3. A method according claim 1, wherein said laser imaging is selected to have a resolution greater than 8000 ppi (3 μm per dot).

4. A method according to claim 1, wherein said halftones are recesses within said photopolymer, and wherein a resulting material is provided with the effect of tonal variations.

5. A method according to claim 1, wherein in the step of processing the image, the image has line widths, colours and opacities that are varied so that said photopolymer mould further comprises surface effects and textures.

6. A method according to claim 1 wherein in the step of processing the image, the halftone screen resolution is 120 lines per inch (2.54 centimeters).

7. A method according to claim 1, wherein in the step of varying the intensity of light hitting different areas of the photopolymer plate, the method further comprises using one of a mask and a screen comprising a variable filter.

8. A method according to claim 7, wherein in the step of varying the intensity of light hitting different areas of the photopolymer plate, the method further comprises using a second variable filter located on a side of said photopolymer mould opposite said variable filter.

9. A method according to claim 7, wherein said variable filters comprise greyscale filters.

10. A method according to claims 7, wherein said variable filters are configured to vary the level of transmittance of light therethrough to vary the depth to which the hardening occurs.

11. A method according to claim 1, wherein in the step of processing the image, the image is inverted to create a negative of the original image.

12. A method according to claim 1, wherein said photopolymer mould comprises two different designs, whereby one of said designs is located on each side of said photopolymer mould.

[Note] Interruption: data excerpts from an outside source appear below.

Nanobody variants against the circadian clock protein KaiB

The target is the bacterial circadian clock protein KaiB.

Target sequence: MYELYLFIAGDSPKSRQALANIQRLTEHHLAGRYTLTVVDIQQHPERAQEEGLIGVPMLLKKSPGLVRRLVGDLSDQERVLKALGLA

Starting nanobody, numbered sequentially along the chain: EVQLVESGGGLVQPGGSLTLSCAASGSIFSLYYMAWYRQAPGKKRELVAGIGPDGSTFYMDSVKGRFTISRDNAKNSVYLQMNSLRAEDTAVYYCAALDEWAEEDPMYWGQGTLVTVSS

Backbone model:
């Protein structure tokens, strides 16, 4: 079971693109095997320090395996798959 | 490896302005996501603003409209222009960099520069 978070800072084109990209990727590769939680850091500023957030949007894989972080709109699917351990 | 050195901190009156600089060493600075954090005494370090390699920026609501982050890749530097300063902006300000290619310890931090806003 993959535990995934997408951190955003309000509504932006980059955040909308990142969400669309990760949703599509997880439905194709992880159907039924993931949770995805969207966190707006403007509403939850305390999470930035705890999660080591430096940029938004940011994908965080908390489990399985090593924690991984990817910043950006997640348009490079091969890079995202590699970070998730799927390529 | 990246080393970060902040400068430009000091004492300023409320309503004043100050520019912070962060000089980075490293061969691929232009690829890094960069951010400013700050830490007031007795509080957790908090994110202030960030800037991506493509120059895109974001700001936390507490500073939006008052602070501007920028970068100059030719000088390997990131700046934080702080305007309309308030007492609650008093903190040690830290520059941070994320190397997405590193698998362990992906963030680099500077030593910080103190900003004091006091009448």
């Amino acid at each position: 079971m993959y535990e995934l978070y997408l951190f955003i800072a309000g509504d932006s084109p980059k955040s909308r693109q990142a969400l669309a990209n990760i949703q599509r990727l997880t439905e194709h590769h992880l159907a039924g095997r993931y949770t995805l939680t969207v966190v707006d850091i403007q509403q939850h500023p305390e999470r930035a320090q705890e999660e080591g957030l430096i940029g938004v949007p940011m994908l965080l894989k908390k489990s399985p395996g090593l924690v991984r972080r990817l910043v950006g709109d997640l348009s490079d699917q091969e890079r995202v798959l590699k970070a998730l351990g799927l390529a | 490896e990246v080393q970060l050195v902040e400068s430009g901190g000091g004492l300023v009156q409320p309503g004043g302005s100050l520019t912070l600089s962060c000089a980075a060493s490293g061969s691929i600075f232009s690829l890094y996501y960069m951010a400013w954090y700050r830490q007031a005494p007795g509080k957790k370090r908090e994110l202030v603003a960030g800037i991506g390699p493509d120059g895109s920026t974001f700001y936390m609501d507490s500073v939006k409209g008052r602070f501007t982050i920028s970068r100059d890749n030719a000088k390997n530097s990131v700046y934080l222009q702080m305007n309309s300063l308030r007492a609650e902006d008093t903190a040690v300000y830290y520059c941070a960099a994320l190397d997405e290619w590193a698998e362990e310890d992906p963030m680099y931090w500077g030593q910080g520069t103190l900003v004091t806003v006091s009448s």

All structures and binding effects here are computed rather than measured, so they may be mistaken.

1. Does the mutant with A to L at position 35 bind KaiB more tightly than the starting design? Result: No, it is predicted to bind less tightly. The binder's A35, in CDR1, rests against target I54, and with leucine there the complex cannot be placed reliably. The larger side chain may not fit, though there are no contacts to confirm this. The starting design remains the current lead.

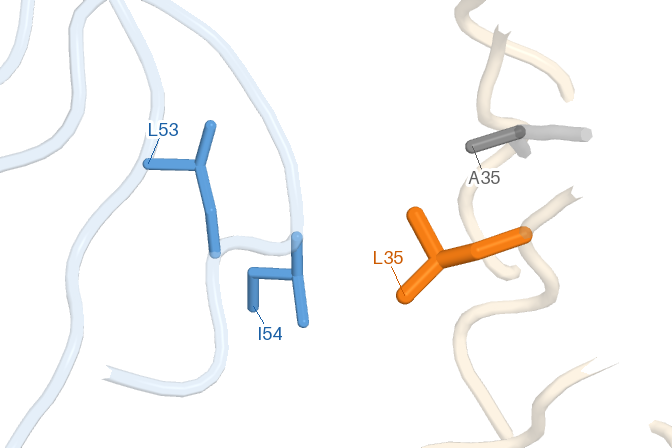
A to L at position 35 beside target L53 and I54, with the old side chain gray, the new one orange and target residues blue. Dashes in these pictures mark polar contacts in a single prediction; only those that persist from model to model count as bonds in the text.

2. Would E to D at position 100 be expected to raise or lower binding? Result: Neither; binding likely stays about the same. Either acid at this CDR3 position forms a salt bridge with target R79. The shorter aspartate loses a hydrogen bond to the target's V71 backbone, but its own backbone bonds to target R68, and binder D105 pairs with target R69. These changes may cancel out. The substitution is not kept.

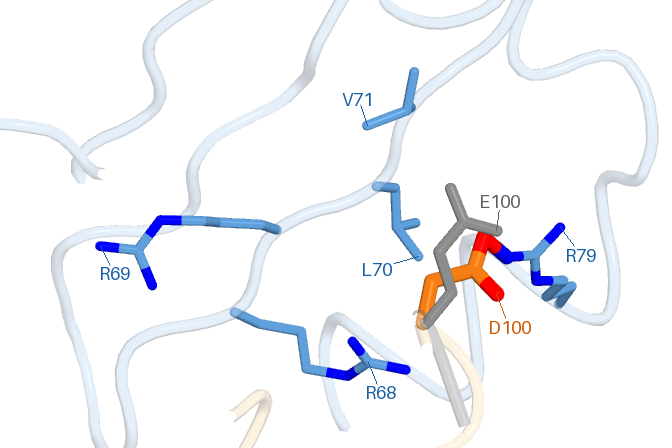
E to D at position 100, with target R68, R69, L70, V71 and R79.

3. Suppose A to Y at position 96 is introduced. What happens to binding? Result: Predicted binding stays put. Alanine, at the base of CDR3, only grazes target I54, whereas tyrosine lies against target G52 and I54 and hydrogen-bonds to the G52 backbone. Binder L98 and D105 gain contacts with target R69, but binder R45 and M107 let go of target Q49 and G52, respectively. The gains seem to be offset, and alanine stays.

13. A method according to claim 1, wherein in the step of creating said mould, the method further comprises the steps of: exposing the photopolymer mould to the laser imaging from a first side; exposing the photopolymer mould to the laser imaging from a second side; washing away the un-hardened polymer; drying the photopolymer; and finishing the photopolymer; and wherein the photopolymer mould is exposed to the laser imaging through a mask on at least one side, the mask comprising a filter to permit a variable intensity to pass through the filter across its surface, thereby varying the amount of light reaching different parts of the photopolymer plate.

Description

DESCRIPTION OF AN EXEMPLARY EMBODIMENT

(1) Once a design has been settled upon, it is processed using known techniques to generate a processed image optimised to produce a high resolution mould. During the processing, the image is converted into a pattern, which can be linework and dots of varying shapes and sizes so as to allow tone and halftones to be produced, thus producing a final image with degrees of ‘shading’ when viewed from a distance.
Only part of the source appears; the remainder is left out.